In Singapore, National Service had been apparently rather effective in creating an uncritical, subservient and pro-PAP Singaporean. Is that also not the Malaysian government’s real agenda? But when the Federal Court judges made a statement that was an acceptance of the government’s reasons, the impartiality of the judges became questionable.

Child’s interests

Racial and religious polarisation has always existed in Malaysia, in the universities in particular, from the mid-70s. Three boys wanting to wear the serban because of their religious belief, or some others wanting to dress differently because of their religion, cannot be said to be the cause of racial-religious polarisation, or something that will propagate polarisation.

The individuality of the human person should always be accepted and promoted. What we should be against is the attempt of the state to make all persons into uniformed beings, not just with regards to socio-economic and political thought but also in the way in which we are to profess and practise our religion. This trend is dangerous and will not be for the future good of Malaysia.

These three children were expelled from school and deprived of their right to education in a national school all because of some school regulation about the wearing of a serban, which they wore because of their religious belief.

The executive and also the courts, seem to have forgotten that Malaysia has ratified the United Nations Convention on the Rights of the Child (CRC) in 1995, and of which Article 3(1) very clearly states : “In all actions concerning children, whether undertaken by public or private social welfare institutions, courts of law, administrative authorities or legislative bodies, the best interests of the child shall be a primary consideration.”

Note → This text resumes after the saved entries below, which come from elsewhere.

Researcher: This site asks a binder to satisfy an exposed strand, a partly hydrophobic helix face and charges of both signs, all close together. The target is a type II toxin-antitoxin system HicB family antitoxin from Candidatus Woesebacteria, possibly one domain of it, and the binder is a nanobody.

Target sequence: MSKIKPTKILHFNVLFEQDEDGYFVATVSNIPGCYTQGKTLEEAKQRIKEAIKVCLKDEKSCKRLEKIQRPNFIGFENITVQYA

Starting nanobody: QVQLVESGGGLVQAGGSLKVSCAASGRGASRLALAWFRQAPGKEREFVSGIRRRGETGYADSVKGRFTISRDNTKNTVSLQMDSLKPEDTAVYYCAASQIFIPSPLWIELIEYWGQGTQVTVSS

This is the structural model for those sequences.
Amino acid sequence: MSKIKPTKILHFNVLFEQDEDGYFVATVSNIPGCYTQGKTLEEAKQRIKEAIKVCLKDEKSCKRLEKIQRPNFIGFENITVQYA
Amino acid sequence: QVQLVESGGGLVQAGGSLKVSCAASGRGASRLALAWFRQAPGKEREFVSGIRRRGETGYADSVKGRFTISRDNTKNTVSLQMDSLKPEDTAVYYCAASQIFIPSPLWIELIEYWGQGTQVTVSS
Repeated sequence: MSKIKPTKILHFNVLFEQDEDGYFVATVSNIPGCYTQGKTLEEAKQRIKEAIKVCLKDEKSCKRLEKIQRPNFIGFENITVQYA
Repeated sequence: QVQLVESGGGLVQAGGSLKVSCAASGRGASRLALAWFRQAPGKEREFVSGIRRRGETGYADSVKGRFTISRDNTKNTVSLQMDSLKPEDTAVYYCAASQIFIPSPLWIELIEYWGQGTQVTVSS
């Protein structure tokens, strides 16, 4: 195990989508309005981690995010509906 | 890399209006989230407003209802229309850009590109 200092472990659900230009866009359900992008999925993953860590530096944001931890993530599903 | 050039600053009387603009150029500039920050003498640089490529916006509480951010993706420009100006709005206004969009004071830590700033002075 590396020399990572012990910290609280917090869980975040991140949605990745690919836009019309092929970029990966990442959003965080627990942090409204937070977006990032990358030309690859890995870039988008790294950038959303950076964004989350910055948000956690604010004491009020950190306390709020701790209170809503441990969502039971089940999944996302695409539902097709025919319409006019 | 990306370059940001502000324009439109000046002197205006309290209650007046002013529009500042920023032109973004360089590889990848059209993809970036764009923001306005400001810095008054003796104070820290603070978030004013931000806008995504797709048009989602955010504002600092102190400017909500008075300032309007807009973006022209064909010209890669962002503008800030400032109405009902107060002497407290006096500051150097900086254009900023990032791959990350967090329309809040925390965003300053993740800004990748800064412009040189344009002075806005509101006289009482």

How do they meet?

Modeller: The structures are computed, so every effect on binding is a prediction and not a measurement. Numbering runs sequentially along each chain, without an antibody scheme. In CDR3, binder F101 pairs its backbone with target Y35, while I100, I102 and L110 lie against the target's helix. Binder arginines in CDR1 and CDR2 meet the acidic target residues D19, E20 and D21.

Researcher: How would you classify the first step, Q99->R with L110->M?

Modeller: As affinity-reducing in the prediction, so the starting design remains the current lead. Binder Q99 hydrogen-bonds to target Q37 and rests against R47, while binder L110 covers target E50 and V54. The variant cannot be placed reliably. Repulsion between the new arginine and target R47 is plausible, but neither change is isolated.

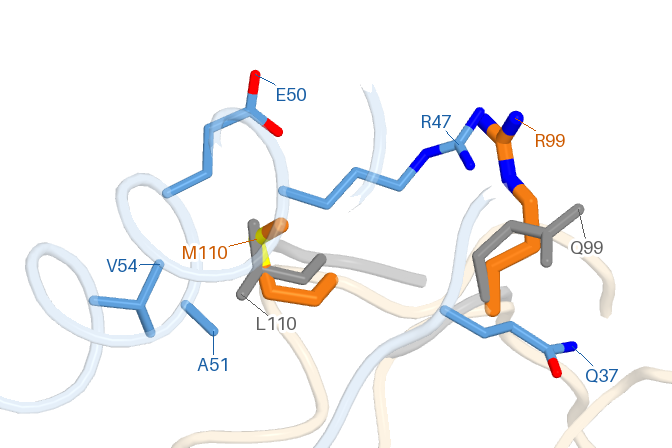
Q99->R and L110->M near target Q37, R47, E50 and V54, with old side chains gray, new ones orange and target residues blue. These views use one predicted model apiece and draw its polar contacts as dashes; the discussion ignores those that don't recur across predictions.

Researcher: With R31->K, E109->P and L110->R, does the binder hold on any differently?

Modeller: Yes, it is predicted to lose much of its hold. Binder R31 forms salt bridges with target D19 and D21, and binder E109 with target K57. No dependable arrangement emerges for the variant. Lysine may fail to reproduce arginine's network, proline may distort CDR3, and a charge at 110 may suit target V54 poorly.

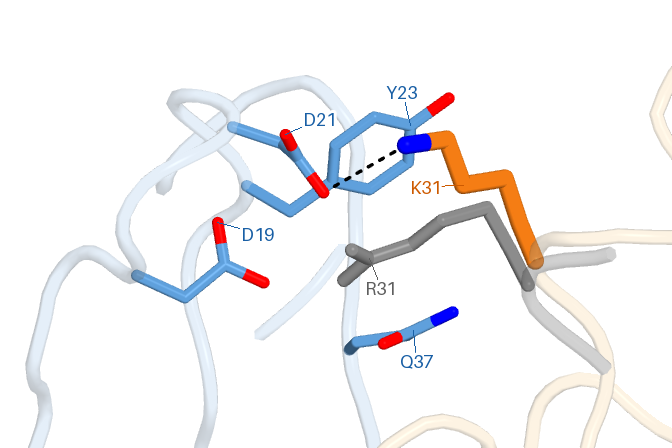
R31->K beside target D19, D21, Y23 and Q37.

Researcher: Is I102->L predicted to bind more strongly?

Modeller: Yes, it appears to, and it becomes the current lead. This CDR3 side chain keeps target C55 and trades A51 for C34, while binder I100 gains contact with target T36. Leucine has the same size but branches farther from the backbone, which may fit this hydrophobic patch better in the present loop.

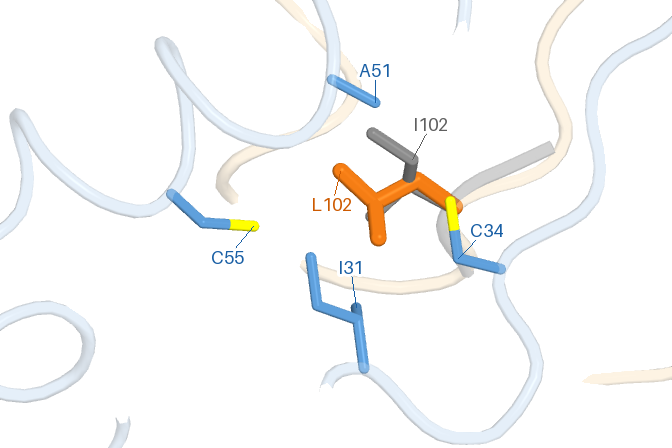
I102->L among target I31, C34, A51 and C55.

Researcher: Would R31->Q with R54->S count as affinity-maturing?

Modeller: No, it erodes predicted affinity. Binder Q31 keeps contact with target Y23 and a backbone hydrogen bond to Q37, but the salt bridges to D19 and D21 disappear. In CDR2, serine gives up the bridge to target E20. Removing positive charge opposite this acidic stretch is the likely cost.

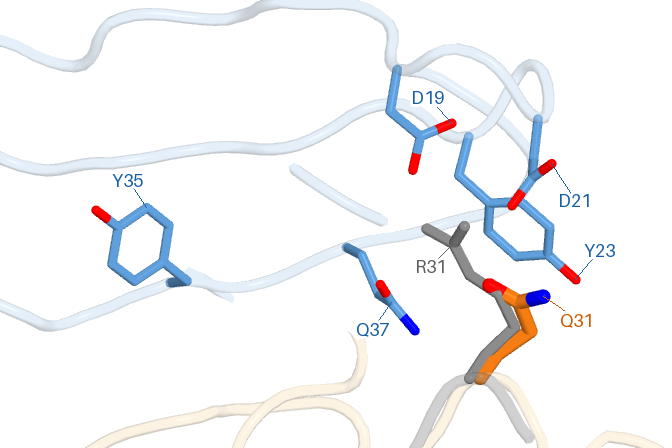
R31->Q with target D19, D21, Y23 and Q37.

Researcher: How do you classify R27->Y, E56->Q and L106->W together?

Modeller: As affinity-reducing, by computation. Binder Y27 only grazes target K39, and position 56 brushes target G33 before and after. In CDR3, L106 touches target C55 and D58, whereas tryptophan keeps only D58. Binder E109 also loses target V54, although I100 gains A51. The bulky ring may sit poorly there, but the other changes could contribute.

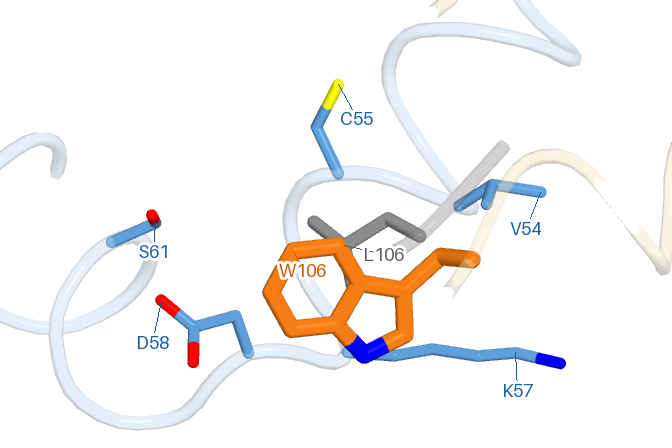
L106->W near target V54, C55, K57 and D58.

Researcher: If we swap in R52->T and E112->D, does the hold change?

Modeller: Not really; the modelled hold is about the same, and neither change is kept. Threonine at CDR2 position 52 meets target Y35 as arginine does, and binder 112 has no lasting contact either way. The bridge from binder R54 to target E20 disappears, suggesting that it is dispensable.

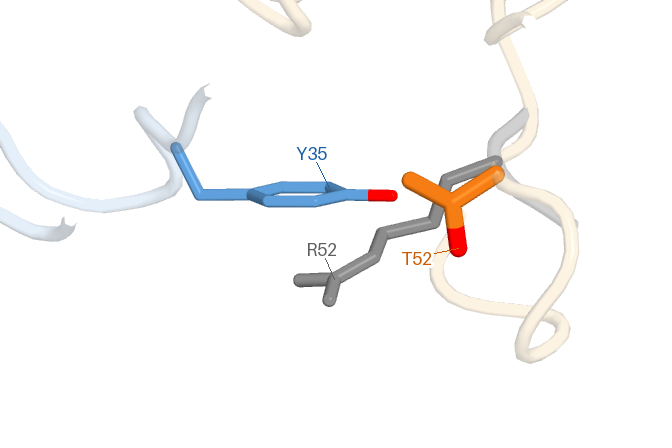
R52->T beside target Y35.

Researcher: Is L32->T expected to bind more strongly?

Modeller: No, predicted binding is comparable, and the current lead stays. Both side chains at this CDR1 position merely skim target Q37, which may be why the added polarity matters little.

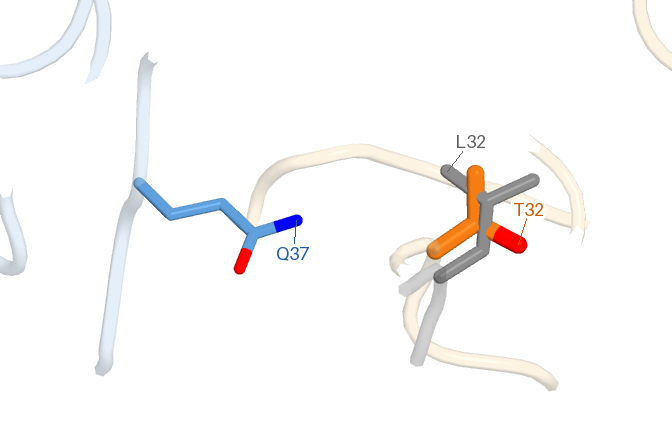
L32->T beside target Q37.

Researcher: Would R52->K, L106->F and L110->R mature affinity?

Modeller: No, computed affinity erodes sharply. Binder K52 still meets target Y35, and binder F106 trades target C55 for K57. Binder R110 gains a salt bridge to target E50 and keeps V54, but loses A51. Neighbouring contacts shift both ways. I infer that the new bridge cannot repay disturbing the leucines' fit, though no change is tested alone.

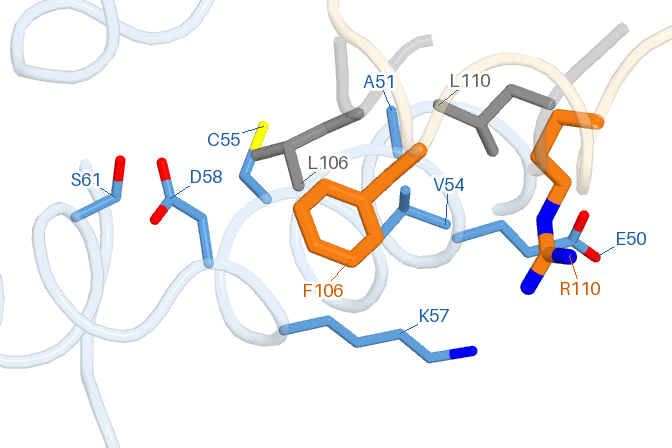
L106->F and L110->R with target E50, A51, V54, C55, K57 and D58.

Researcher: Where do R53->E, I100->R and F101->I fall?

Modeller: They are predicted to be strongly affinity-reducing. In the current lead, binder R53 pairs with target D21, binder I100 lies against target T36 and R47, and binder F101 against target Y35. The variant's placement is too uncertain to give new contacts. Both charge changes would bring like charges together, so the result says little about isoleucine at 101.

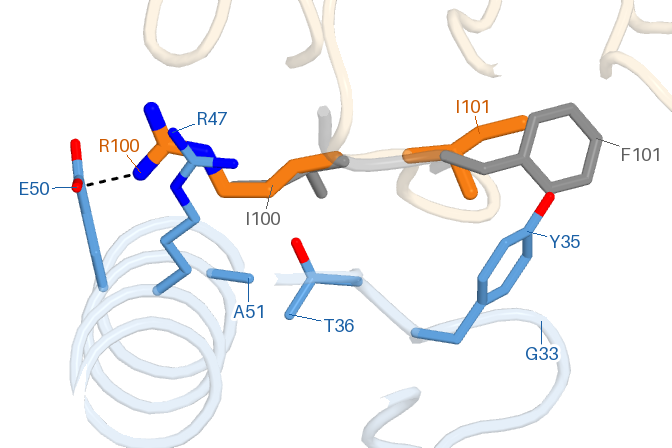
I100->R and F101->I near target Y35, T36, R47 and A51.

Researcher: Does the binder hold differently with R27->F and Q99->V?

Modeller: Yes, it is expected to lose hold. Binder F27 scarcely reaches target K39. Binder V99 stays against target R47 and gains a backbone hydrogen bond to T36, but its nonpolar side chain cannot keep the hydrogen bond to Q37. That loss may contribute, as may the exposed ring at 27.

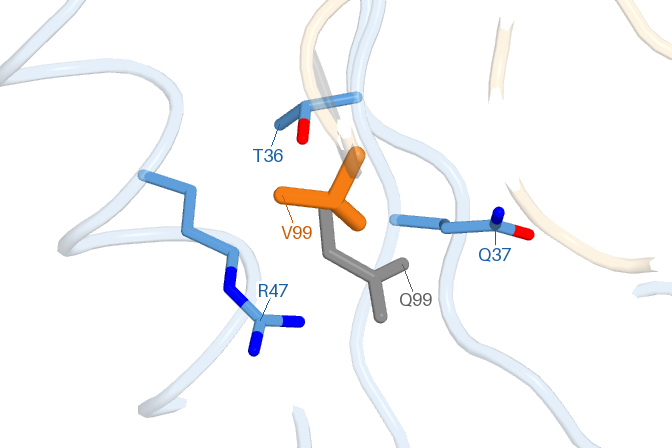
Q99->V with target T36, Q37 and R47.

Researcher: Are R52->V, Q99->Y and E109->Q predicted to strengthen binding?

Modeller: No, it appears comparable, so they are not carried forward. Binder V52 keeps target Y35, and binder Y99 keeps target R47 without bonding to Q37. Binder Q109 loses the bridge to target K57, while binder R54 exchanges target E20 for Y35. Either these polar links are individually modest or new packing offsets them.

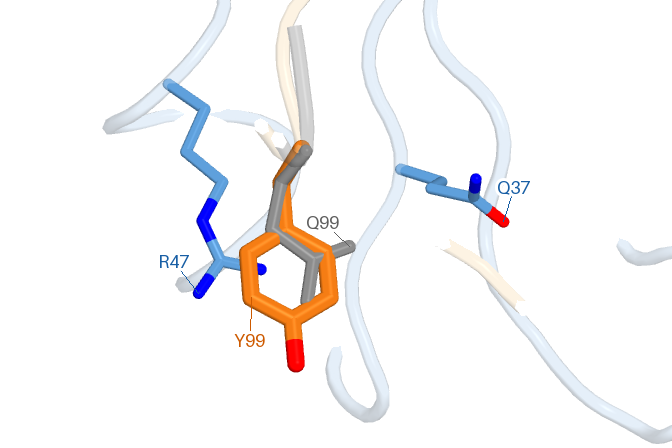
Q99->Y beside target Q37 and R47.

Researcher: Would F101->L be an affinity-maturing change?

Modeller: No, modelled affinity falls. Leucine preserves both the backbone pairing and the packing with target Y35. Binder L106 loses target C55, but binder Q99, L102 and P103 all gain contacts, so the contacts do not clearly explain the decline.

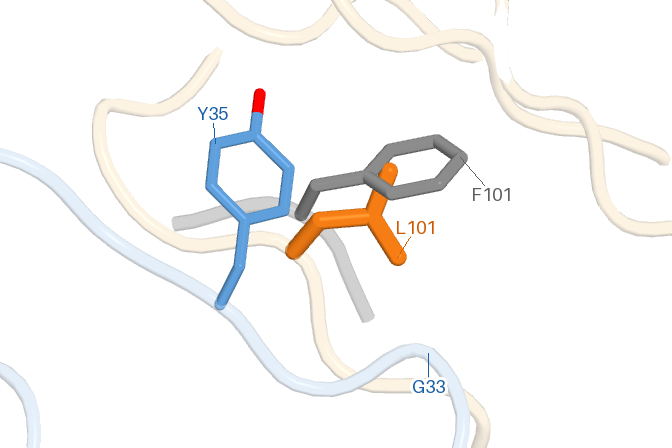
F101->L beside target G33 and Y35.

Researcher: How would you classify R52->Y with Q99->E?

Were the best interests of Meor Atiqulrahman Ishak, Syed Abdullah Khaliq Aslamy Syed Ahmad Johari and Syed Ahmad Syakur Dihya Syed Ahmad Johari the primary consideration of the school, the education ministry, the government and the courts of law?

At the end of the day, we have to ask ourselves whether the Federal Court had acted justly based on principles of justice or had made a judgment because they did not want to rebel against or disobey the government of the day.

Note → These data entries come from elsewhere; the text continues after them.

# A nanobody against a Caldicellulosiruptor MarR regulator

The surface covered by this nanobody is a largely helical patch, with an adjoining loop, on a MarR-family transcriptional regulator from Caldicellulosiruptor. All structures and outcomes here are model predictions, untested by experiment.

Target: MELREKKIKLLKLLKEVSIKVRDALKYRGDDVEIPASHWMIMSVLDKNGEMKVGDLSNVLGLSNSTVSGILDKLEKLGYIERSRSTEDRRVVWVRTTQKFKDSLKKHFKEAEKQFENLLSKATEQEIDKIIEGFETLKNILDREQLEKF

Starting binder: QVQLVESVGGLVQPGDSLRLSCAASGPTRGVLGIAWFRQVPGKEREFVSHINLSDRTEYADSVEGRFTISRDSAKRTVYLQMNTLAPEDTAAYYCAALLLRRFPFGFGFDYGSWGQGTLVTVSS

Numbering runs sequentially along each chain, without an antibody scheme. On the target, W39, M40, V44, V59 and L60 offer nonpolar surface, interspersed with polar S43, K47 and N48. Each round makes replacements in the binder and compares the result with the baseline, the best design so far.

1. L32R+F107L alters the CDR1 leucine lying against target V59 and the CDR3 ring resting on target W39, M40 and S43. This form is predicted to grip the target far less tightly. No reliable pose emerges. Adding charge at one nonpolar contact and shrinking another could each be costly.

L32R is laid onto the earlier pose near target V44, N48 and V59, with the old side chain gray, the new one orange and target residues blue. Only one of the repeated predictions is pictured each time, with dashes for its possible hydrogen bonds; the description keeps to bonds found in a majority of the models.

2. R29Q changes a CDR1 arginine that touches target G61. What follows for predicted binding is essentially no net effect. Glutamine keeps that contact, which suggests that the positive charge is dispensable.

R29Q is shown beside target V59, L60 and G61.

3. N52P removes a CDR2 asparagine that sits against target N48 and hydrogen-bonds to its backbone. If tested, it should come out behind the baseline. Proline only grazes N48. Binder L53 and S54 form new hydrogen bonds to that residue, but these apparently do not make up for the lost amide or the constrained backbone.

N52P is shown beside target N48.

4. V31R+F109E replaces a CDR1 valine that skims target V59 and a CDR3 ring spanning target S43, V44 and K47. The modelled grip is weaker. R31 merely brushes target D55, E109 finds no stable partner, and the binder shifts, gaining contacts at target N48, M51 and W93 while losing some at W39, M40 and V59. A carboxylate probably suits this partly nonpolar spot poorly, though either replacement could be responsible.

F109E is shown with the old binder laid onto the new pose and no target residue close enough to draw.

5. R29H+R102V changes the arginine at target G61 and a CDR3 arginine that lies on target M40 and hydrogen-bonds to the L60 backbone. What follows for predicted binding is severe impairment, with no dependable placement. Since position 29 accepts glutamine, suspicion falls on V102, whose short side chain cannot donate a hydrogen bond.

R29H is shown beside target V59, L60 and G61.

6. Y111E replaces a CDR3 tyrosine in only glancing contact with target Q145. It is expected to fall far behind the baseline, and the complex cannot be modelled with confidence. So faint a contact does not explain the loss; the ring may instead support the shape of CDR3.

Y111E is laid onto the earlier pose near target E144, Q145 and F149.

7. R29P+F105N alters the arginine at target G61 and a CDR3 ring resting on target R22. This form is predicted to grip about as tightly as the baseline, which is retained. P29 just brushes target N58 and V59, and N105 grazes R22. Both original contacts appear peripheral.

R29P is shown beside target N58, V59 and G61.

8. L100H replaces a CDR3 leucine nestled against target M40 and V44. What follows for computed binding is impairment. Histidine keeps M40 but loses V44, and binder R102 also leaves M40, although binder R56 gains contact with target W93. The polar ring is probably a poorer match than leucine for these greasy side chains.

For Malaysia, the Federal Court judgment in the serban case is good as it seemingly reaffirms the fact that Malaysia, being a multi-racial, multi-cultural, multi-lingual and multi-religious nation-state, is a secular state and not an Islamic state.

The question remains as to whether justice was done for these three children who were expelled because they did not want to remove their serban, a headgear they wore because they believed their religion required them to do so.

CHARLES HECTOR is a human rights activist and a lawyer.